# [DESCRIPTION OF THE TASK]
An unchanged copy of all the lines below is expected, and it should contain no pictures.

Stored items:
========
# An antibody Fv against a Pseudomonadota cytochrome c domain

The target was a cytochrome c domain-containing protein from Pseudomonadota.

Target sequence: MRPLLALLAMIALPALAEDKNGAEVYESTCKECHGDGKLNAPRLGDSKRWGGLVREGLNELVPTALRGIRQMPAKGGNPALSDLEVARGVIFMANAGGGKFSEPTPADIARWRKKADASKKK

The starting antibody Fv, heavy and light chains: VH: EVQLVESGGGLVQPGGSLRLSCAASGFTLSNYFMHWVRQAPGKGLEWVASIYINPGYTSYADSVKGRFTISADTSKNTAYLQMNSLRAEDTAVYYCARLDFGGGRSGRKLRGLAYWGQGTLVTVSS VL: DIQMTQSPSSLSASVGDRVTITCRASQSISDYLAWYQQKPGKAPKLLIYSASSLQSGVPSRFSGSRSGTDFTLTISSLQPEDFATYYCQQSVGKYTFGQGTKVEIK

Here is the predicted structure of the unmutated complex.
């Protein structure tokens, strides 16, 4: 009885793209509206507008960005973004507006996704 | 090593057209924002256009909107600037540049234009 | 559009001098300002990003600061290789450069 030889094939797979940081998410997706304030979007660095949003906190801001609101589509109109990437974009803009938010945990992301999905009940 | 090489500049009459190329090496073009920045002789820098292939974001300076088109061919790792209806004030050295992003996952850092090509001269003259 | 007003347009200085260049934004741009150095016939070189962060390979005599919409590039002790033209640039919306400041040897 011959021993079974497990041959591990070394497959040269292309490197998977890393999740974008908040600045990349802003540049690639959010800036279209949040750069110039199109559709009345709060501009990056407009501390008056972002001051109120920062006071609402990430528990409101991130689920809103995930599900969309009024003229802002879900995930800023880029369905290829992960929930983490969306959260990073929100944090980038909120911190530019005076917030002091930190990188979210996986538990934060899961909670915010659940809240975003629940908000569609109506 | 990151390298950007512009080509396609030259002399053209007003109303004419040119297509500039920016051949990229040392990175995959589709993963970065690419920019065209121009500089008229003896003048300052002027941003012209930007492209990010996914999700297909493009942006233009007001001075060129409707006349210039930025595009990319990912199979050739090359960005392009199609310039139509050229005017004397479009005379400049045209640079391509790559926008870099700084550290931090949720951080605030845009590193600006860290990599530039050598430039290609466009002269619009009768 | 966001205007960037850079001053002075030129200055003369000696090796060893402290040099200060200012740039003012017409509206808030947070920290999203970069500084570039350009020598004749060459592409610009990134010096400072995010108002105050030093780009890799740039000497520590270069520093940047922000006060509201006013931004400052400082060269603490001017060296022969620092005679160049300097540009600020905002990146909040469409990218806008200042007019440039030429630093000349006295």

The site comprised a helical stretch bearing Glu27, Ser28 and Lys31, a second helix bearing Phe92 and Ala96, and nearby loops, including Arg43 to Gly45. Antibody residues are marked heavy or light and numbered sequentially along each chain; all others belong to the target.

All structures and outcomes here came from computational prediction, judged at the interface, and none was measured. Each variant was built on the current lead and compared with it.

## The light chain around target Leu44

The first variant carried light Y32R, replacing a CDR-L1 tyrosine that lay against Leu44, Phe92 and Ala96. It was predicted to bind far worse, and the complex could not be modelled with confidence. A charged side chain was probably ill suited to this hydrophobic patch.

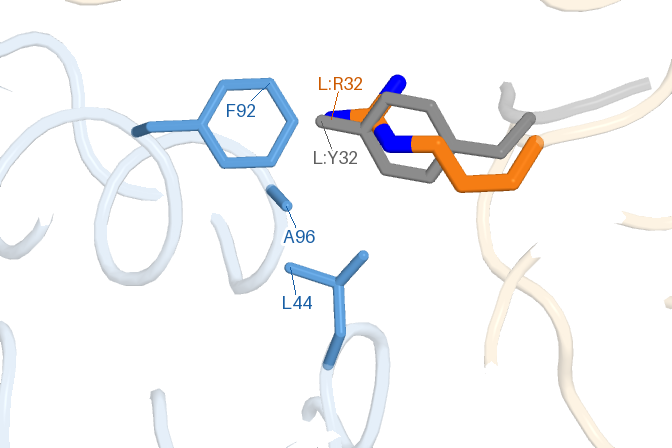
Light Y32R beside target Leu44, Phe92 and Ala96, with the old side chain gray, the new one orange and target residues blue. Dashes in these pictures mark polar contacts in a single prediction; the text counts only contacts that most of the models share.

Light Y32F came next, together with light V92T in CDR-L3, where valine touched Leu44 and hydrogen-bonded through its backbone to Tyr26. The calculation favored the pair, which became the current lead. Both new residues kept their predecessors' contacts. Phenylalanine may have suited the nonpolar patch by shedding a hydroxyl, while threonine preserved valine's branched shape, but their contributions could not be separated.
========
# [FINISHED EXERCISE]
# An antibody Fv against a Pseudomonadota cytochrome c domain

The target was a cytochrome c domain-containing protein from Pseudomonadota.

Target sequence: MRPLLALLAMIALPALAEDKNGAEVYESTCKECHGDGKLNAPRLGDSKRWGGLVREGLNELVPTALRGIRQMPAKGGNPALSDLEVARGVIFMANAGGGKFSEPTPADIARWRKKADASKKK

The starting antibody Fv, heavy and light chains: VH: EVQLVESGGGLVQPGGSLRLSCAASGFTLSNYFMHWVRQAPGKGLEWVASIYINPGYTSYADSVKGRFTISADTSKNTAYLQMNSLRAEDTAVYYCARLDFGGGRSGRKLRGLAYWGQGTLVTVSS VL: DIQMTQSPSSLSASVGDRVTITCRASQSISDYLAWYQQKPGKAPKLLIYSASSLQSGVPSRFSGSRSGTDFTLTISSLQPEDFATYYCQQSVGKYTFGQGTKVEIK

Here is the predicted structure of the unmutated complex.
């Protein structure tokens, strides 16, 4: 009885793209509206507008960005973004507006996704 | 090593057209924002256009909107600037540049234009 | 559009001098300002990003600061290789450069 030889094939797979940081998410997706304030979007660095949003906190801001609101589509109109990437974009803009938010945990992301999905009940 | 090489500049009459190329090496073009920045002789820098292939974001300076088109061919790792209806004030050295992003996952850092090509001269003259 | 007003347009200085260049934004741009150095016939070189962060390979005599919409590039002790033209640039919306400041040897 011959021993079974497990041959591990070394497959040269292309490197998977890393999740974008908040600045990349802003540049690639959010800036279209949040750069110039199109559709009345709060501009990056407009501390008056972002001051109120920062006071609402990430528990409101991130689920809103995930599900969309009024003229802002879900995930800023880029369905290829992960929930983490969306959260990073929100944090980038909120911190530019005076917030002091930190990188979210996986538990934060899961909670915010659940809240975003629940908000569609109506 | 990151390298950007512009080509396609030259002399053209007003109303004419040119297509500039920016051949990229040392990175995959589709993963970065690419920019065209121009500089008229003896003048300052002027941003012209930007492209990010996914999700297909493009942006233009007001001075060129409707006349210039930025595009990319990912199979050739090359960005392009199609310039139509050229005017004397479009005379400049045209640079391509790559926008870099700084550290931090949720951080605030845009590193600006860290990599530039050598430039290609466009002269619009009768 | 966001205007960037850079001053002075030129200055003369000696090796060893402290040099200060200012740039003012017409509206808030947070920290999203970069500084570039350009020598004749060459592409610009990134010096400072995010108002105050030093780009890799740039000497520590270069520093940047922000006060509201006013931004400052400082060269603490001017060296022969620092005679160049300097540009600020905002990146909040469409990218806008200042007019440039030429630093000349006295």

The site comprised a helical stretch bearing Glu27, Ser28 and Lys31, a second helix bearing Phe92 and Ala96, and nearby loops, including Arg43 to Gly45. Antibody residues are marked heavy or light and numbered sequentially along each chain; all others belong to the target.

All structures and outcomes here came from computational prediction, judged at the interface, and none was measured. Each variant was built on the current lead and compared with it.

## The light chain around target Leu44

The first variant carried light Y32R, replacing a CDR-L1 tyrosine that lay against Leu44, Phe92 and Ala96. It was predicted to bind far worse, and the complex could not be modelled with confidence. A charged side chain was probably ill suited to this hydrophobic patch.

Light Y32R beside target Leu44, Phe92 and Ala96, with the old side chain gray, the new one orange and target residues blue. Dashes in these pictures mark polar contacts in a single prediction; the text counts only contacts that most of the models share.

Light Y32F came next, together with light V92T in CDR-L3, where valine touched Leu44 and hydrogen-bonded through its backbone to Tyr26. The calculation favored the pair, which became the current lead. Both new residues kept their predecessors' contacts. Phenylalanine may have suited the nonpolar patch by shedding a hydroxyl, while threonine preserved valine's branched shape, but their contributions could not be separated.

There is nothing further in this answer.